A experiência do mal é comum a todos, atravessa-nos, corrói-nos, domina-nos em tantos momentos. E nós raras vezes estamos preparados para a aceitarmos.
No próximo dia 20, a Casa Branca vai ter um novo inquilino e a realidade que há uns meses atrás era quase, e apenas, uma hipótese de ficção concretizou-se: vamos ter alguém, cuja ação é imprevisível em todos e cada um dos momentos, a comandar os destinos da nação mais poderosa do mundo.
O cenário improvável com o qual a revista New Yorker, nos finais de setembro, brincava ao apresentar uma blague em que Trump iria ao encontro de Obama, até à Casa Branca, numa enorme limousine, tornou-se realidade. Crua e dura realidade!
Donald Trump perdeu as eleições junto dos americanos mas derrotou Hillary Clinton com o apoio dos “swing states”, que baralharam o colégio eleitoral.
Será o presidente mais velho de sempre a tomar posse num primeiro mandato mas é, sobretudo, a maior incógnita que o mundo alguma vez enfrentou.
As suas promessas não nos deixam tranquilos. Uma delas, e das mais consistentes, passa por construir um muro na fronteira com o México. E obrigar os mexicanos a pagá-lo. O republicano, que já foi apoiante dos democratas, não conseguiu o apoio unanime do seu partido e já só conta com o apoio de 39% dos americanos, segundo as últimas sondagens, jurou expulsar milhões de ilegais dos EUA logo nas primeiras horas da sua presidência. A mensagem é devolver os empregos aos americanos – expulsando os imigrantes ilegais e atraindo as empresas de volta ao país com uma redução nos impostos. Outra promessa é a de acabar com a reforma da saúde de Obama, o Obamacare, que procura dar um seguro de saúde a todos os americanos.

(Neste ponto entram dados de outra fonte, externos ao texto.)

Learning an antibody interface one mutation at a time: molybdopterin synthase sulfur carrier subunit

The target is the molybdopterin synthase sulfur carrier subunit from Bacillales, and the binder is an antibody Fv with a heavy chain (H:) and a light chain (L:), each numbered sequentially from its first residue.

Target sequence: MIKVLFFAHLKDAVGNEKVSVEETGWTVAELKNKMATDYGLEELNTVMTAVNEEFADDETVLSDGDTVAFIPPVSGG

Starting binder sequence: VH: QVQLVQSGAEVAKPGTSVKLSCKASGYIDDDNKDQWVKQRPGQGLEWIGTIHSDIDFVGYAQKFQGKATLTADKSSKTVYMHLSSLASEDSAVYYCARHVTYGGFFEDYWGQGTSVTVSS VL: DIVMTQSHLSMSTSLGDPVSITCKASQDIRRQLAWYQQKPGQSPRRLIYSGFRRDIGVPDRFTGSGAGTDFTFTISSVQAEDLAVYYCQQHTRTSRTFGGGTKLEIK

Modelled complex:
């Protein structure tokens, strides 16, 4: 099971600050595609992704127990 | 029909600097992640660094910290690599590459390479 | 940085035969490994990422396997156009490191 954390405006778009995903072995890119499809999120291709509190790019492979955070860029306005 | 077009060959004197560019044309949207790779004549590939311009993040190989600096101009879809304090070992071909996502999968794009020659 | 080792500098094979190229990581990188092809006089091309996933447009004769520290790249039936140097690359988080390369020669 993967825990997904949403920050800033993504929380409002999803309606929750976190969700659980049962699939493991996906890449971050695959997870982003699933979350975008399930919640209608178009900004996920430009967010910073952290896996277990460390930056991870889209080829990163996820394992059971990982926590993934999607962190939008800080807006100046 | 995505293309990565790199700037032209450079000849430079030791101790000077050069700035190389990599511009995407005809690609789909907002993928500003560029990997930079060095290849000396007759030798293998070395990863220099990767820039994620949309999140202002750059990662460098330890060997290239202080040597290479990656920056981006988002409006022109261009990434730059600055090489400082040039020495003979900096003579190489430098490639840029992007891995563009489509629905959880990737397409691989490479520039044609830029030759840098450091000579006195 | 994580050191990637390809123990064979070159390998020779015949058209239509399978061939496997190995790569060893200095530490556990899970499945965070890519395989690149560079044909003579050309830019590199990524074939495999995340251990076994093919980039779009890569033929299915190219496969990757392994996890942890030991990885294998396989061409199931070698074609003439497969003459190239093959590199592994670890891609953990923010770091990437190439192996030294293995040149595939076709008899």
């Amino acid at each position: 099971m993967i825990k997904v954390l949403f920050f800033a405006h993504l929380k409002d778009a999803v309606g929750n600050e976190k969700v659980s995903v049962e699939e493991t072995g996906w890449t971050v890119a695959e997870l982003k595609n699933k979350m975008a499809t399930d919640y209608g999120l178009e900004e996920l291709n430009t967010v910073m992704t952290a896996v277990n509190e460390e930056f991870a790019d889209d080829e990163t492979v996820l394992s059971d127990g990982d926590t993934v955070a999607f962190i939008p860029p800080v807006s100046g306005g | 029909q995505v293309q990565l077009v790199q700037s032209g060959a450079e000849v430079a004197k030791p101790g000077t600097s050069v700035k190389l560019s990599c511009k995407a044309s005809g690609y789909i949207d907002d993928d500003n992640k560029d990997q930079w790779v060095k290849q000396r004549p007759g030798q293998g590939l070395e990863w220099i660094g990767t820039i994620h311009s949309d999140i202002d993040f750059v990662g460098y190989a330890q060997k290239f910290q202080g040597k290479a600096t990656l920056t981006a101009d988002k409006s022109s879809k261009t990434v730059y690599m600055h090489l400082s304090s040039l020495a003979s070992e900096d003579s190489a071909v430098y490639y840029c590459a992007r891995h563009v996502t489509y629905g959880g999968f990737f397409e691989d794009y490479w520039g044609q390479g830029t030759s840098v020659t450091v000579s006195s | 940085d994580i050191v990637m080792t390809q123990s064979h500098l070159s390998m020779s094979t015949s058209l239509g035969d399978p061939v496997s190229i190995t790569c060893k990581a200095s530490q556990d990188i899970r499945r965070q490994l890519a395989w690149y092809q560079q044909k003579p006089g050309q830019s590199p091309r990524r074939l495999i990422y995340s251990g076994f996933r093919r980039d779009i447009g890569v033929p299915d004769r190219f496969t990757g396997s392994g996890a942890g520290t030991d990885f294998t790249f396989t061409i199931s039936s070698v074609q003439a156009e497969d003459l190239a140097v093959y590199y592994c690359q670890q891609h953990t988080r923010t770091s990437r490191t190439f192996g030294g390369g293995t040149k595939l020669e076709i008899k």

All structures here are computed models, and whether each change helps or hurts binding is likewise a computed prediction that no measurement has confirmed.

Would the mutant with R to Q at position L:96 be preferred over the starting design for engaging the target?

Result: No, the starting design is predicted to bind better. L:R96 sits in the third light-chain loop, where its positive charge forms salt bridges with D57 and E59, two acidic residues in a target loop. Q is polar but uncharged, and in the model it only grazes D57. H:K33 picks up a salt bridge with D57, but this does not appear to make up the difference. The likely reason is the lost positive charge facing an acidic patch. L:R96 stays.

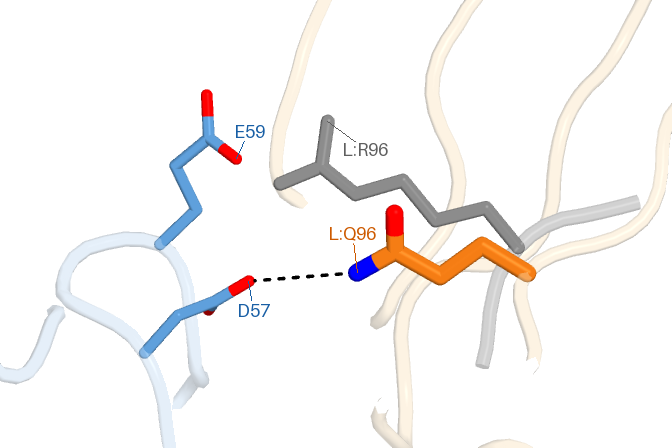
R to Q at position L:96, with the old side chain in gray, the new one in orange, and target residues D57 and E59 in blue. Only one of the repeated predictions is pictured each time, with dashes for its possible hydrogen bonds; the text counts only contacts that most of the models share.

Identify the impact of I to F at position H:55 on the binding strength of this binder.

Volto a Flannery O´Connor e ao seu livro “No Território do Diabo”. O título é sugestivo para os dias que aí vêm.
Meryl Streep, quando na passada semana subiu aos palcos para receber mais um globo de ouro (entre 29 nomeações e 8 globos arrecadados além dos 2 Emmy, os 2 Bafta e os 3 oscares), lembrou que o “desrespeito convida ao desrespeito; a violência incita à violência”.
Esta verdade é tão velha quanto a nossa existência. Ainda assim, o presidente mais velho de sempre não hesitou em correr para o twitter, qual teenager, a responder de forma sobranceira, dizendo que Meryl Streep “é uma atriz sobrevalorizada”. Fê-lo com Meryl Streep mas fá-lo sempre quando se sempre atacado por opiniões contra si, contra as suas políticas ou simplesmente contra aquilo que defende.
No último discurso antes de deixar a Casa Branca, em Chicago, Barack Obama lembrava que a democracia “pode cambalear quando fica entregue ao medo”. Foi o que aconteceu em novembro, na América, permitindo que Trump vencesse. É o que se vai acentuar, a partir de sexta feira, quando tomar posse e começar a tomar decisões.
O mundo merecia outra coisa…em nome do bem, para variar.